■ **What is required**: Please tally how many lines of the material below include the word "surface", giving only the number.

■ **Information provided**:
··········
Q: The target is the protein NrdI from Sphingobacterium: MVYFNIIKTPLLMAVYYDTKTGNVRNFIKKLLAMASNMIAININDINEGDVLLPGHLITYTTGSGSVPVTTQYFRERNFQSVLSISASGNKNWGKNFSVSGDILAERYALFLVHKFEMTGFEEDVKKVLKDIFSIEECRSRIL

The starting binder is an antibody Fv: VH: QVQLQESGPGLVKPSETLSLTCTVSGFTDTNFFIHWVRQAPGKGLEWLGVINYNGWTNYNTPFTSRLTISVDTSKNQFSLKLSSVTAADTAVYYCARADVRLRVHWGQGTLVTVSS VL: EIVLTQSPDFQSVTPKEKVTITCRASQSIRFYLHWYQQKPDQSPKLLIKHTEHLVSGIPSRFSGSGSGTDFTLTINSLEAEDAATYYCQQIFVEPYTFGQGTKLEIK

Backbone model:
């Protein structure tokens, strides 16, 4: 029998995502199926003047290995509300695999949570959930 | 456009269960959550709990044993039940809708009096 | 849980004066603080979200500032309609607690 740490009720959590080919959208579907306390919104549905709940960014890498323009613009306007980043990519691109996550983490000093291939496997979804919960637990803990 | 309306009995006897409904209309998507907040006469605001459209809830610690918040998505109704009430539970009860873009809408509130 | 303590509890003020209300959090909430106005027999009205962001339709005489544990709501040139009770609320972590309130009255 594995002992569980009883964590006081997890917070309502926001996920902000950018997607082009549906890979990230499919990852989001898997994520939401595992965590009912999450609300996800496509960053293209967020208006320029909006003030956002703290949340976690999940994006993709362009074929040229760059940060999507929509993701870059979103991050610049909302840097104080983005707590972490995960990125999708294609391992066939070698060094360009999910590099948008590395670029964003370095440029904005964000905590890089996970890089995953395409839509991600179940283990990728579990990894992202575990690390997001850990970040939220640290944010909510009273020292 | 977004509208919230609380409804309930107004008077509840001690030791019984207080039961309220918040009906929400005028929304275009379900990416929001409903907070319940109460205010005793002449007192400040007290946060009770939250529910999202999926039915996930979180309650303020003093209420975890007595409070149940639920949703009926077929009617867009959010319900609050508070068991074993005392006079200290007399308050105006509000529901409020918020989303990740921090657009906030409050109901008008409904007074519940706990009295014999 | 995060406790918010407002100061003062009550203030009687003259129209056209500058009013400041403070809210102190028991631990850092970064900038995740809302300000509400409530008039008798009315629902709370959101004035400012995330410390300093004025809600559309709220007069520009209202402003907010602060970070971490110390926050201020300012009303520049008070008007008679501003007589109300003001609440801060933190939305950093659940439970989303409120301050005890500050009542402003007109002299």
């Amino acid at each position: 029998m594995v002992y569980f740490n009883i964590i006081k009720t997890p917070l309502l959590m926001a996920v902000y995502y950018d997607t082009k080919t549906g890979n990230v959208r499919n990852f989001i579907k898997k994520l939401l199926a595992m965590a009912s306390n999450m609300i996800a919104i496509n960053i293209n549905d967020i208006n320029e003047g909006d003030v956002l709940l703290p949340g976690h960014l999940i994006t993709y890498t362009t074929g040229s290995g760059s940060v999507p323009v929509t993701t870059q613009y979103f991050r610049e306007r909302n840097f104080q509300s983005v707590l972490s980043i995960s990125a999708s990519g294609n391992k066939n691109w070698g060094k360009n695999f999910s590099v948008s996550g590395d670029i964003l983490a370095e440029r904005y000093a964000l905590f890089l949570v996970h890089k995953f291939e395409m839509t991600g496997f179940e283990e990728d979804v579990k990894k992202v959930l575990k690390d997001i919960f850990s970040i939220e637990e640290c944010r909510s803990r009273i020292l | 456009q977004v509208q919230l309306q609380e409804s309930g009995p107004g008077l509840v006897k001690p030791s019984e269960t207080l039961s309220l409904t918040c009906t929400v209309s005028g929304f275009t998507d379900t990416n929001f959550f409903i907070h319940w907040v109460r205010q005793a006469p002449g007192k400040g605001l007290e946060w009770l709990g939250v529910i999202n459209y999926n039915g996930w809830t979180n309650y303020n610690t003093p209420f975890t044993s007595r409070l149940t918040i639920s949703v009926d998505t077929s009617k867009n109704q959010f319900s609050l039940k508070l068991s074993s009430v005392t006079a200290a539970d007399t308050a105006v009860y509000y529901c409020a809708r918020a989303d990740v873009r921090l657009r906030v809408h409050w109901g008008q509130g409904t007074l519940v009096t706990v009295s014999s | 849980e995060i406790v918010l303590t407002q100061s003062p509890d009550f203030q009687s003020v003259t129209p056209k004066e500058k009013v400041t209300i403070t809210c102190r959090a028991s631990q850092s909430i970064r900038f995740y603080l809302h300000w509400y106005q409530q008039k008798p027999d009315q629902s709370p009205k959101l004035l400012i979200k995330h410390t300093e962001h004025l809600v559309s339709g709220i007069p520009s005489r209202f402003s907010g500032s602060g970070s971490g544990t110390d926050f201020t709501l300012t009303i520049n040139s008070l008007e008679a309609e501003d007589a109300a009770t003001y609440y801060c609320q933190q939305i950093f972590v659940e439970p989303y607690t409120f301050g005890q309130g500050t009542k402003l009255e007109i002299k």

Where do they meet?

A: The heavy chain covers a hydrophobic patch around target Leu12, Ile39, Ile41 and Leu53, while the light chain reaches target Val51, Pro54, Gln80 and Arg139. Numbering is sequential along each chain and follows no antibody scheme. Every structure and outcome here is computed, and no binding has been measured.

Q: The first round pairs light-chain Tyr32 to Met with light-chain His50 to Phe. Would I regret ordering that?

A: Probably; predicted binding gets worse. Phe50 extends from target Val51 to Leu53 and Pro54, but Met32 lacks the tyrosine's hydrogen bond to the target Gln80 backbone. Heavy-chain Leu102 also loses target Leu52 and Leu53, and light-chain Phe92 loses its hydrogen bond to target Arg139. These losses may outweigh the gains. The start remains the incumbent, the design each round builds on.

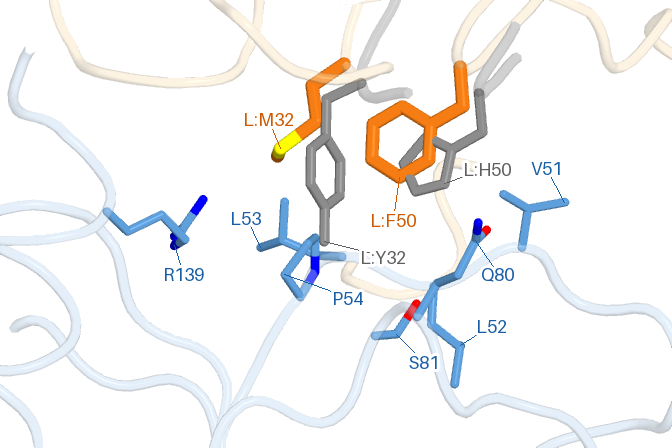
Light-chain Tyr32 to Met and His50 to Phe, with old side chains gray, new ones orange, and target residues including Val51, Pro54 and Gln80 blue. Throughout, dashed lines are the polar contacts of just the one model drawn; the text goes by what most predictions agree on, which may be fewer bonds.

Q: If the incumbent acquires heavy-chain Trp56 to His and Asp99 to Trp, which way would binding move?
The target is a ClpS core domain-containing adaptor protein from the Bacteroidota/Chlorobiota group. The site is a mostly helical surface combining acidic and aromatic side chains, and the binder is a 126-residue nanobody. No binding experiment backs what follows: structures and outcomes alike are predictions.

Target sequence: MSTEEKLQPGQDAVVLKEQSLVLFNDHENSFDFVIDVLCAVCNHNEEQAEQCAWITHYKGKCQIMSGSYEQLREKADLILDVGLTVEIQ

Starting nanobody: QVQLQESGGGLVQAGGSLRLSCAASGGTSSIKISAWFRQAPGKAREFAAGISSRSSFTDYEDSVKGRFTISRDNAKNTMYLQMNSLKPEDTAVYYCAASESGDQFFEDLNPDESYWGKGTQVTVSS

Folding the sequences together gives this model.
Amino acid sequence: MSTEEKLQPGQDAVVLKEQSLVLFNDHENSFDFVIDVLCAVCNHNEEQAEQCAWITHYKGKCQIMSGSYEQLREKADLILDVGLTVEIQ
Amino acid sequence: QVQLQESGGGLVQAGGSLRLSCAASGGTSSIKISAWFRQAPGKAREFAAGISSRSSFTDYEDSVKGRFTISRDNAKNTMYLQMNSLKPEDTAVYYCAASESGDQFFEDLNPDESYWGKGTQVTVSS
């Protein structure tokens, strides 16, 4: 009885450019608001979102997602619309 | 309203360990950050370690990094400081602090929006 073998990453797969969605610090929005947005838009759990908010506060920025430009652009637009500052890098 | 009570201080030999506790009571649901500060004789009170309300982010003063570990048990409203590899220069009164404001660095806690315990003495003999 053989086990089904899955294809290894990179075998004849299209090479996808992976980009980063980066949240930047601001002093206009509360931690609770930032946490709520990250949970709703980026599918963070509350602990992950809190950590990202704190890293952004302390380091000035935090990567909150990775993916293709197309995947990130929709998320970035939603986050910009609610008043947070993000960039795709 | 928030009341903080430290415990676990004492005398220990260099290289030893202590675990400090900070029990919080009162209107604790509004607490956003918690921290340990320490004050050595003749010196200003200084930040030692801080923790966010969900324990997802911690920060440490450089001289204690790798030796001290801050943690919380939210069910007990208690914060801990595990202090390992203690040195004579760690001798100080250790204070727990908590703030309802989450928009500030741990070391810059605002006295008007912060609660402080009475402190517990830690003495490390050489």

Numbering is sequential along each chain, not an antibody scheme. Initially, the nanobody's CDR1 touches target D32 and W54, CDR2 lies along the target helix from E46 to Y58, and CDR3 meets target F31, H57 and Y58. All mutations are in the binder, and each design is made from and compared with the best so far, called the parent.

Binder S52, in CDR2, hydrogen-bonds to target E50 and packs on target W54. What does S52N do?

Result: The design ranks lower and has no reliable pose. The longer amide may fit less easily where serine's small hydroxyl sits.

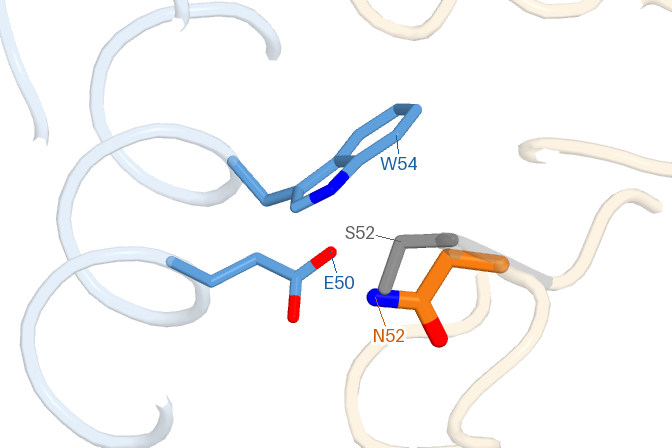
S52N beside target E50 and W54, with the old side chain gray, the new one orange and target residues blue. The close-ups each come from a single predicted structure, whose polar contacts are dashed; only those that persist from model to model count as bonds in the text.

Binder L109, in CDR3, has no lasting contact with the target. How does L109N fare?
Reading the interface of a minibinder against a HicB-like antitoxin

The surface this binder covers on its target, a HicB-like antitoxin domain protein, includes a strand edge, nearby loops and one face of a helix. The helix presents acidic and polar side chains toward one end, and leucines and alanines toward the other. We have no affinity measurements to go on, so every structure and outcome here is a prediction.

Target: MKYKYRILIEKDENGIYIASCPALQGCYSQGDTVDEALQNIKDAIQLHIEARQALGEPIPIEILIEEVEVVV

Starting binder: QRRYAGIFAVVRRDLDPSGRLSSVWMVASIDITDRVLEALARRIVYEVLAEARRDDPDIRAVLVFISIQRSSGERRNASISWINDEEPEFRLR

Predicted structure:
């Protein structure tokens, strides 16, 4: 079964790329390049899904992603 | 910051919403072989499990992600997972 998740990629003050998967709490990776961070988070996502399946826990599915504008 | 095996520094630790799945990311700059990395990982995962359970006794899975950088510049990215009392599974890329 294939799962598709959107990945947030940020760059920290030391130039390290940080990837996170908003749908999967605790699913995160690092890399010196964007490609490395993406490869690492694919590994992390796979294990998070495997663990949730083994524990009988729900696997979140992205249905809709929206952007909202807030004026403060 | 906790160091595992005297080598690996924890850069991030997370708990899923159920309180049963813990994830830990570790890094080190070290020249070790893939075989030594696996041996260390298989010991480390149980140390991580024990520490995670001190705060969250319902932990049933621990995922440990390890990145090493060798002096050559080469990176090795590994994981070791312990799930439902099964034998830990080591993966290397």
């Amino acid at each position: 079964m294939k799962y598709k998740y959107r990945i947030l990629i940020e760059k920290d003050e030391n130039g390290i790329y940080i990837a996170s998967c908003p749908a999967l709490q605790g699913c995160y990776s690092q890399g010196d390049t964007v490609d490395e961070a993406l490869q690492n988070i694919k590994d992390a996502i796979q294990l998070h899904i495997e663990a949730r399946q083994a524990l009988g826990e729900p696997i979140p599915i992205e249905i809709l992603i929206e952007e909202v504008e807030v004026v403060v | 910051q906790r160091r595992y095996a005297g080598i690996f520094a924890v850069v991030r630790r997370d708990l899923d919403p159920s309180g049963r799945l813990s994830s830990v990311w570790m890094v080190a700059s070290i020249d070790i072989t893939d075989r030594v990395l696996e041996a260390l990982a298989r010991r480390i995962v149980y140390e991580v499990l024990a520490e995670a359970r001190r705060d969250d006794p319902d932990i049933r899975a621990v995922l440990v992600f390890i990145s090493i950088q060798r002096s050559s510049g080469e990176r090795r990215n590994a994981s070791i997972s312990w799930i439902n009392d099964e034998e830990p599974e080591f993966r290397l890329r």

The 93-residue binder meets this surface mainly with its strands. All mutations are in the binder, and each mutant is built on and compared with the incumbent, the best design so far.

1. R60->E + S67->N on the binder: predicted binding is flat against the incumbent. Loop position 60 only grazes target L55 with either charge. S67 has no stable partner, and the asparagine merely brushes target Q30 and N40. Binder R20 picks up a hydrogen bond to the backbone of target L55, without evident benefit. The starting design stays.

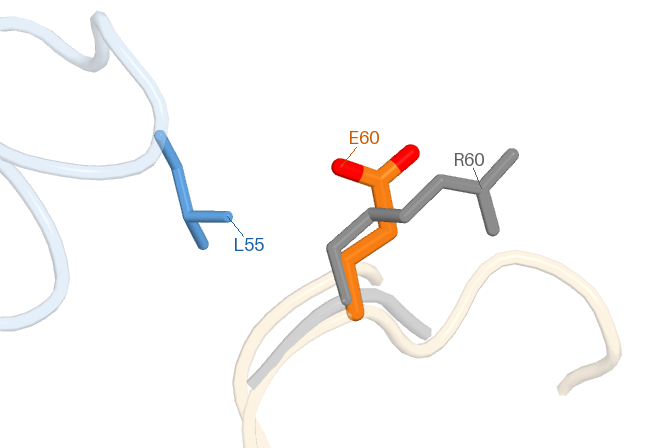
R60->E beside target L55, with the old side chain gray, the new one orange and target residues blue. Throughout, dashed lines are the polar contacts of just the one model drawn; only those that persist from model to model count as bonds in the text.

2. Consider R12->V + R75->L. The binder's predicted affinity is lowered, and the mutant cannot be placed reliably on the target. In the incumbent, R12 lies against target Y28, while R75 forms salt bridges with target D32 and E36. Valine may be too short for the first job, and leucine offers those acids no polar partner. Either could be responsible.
··········
■ **Solution to this exercise**: 3